All of us have had this experience. We are sitting in church during Mass but are so concerned with our work, with bills we have to pay, with homework assignments that are due or with other matters that we do not even hear what is going on around us. If someone were to ask us after Mass what the gospel or the homily was about, we would have no idea. We were not paying attention because we were so wrapped up in our problems. And yet, next week we will come to Mass with a whole different set of problems and will barely remember what we were worried about today.

That is why Jesus tells His disciples that anxiety over our lives can so often choke off the power of God’s word within us. While it is natural to be distracted over our problems, it does not have to keep us from listening to and profiting from the proclamation of the good news.

The first thing we need to do is become aware that we are distracted. We have to be able to catch ourselves starting to drift off. Then we have to make a conscious effort to pay attention to what is going on at Mass. Getting mastery over our distractions in prayer is no different from telling our children to stop talking during Mass. As we would do with our children, we remind ourselves that now is not the time to be thinking about our day-to-day problems.
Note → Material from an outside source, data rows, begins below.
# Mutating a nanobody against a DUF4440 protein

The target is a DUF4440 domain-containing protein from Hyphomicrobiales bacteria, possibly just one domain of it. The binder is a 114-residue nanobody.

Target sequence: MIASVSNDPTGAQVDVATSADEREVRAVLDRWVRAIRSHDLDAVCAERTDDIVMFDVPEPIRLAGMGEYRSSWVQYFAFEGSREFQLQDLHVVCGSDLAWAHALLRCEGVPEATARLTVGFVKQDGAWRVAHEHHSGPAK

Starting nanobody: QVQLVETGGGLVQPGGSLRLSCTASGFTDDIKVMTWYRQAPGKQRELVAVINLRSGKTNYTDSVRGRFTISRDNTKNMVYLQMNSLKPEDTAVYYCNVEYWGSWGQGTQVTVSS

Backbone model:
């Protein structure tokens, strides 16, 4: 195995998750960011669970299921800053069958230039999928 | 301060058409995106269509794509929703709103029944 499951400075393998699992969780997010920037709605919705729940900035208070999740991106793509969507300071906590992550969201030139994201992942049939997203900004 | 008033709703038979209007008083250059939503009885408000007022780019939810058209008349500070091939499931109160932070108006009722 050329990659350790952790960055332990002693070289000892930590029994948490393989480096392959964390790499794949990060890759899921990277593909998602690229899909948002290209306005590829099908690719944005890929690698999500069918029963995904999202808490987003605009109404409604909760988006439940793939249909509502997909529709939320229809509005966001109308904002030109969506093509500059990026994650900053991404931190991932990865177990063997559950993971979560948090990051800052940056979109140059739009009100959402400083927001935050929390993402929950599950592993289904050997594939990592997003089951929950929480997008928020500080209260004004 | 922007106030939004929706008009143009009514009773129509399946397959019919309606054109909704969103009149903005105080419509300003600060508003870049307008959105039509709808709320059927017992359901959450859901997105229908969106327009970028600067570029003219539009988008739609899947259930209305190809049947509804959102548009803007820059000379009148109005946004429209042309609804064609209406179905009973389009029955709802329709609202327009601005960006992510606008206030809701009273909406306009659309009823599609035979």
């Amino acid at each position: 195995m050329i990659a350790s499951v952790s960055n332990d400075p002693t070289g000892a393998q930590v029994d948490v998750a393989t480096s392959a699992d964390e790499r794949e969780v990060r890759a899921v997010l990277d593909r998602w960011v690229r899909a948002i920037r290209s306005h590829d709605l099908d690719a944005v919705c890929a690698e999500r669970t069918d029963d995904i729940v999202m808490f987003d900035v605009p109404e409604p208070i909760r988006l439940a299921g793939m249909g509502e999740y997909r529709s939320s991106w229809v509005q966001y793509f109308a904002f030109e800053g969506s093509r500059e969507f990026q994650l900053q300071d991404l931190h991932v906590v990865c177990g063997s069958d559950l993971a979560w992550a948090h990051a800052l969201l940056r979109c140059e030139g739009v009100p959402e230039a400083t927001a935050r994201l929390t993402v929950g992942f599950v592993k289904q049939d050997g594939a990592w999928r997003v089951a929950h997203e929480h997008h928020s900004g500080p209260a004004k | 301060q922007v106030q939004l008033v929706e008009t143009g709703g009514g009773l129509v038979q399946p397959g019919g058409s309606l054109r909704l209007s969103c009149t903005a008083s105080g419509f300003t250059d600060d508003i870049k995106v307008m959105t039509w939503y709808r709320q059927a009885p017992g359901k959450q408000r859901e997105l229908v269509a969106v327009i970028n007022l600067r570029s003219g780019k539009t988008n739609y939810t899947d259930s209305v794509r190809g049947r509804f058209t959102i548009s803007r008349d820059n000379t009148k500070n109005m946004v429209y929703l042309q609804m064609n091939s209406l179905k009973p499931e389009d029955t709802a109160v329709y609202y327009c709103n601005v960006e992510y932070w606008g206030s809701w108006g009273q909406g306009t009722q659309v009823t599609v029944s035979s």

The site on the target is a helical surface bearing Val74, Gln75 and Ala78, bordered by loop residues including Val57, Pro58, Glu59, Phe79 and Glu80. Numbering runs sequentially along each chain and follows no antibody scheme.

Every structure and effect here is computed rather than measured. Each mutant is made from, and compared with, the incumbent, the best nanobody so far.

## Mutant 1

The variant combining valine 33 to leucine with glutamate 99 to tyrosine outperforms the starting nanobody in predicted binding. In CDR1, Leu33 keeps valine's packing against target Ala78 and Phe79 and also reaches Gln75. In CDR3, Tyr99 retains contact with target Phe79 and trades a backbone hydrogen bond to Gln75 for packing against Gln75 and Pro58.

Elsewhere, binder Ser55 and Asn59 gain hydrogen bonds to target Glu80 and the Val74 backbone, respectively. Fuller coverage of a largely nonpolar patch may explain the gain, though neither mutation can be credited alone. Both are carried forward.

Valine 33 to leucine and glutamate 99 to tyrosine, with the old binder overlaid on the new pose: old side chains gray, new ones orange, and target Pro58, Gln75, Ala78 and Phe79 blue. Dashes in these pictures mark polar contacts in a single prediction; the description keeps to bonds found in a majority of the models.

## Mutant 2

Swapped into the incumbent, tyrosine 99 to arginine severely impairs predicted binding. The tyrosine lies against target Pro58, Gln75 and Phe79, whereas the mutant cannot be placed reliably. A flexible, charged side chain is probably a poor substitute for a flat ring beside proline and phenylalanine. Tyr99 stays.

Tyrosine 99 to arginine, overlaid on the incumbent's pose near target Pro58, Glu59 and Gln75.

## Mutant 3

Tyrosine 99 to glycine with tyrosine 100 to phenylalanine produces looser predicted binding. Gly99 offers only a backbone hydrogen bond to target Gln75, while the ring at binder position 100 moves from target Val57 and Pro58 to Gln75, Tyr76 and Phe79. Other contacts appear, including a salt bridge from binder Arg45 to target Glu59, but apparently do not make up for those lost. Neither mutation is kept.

The more we remind ourselves, the better we will be at turning our minds and hearts over to God and letting His word sink into our soul and find rich ground within us.

The other thing we need to do is remind ourselves that God cares about us and knows the problems we face in our lives. Then we can place all that anxiety we are feeling in God’s hands and ask Him to help us deal with the difficult circumstances we are facing. As Saint Peter tells us, “Cast your cares on Him because He cares for you.” As we grow in trust, the anxiety will diminish and we will find ourselves better able to focus and pay attention.

We are here today because God has spoken His word in our hearts and it has found rich soil within our soul. We have seen and believed. We have heard and understood. At the same time, there is still so much soil within us that is overgrown with fear, anxiety and doubt. However, the more we choose faith over fear, trust over anxiety and belief over doubt, the more God’s Holy Spirit will be able to make our souls a fitting place for His word to take root and bear much fruit.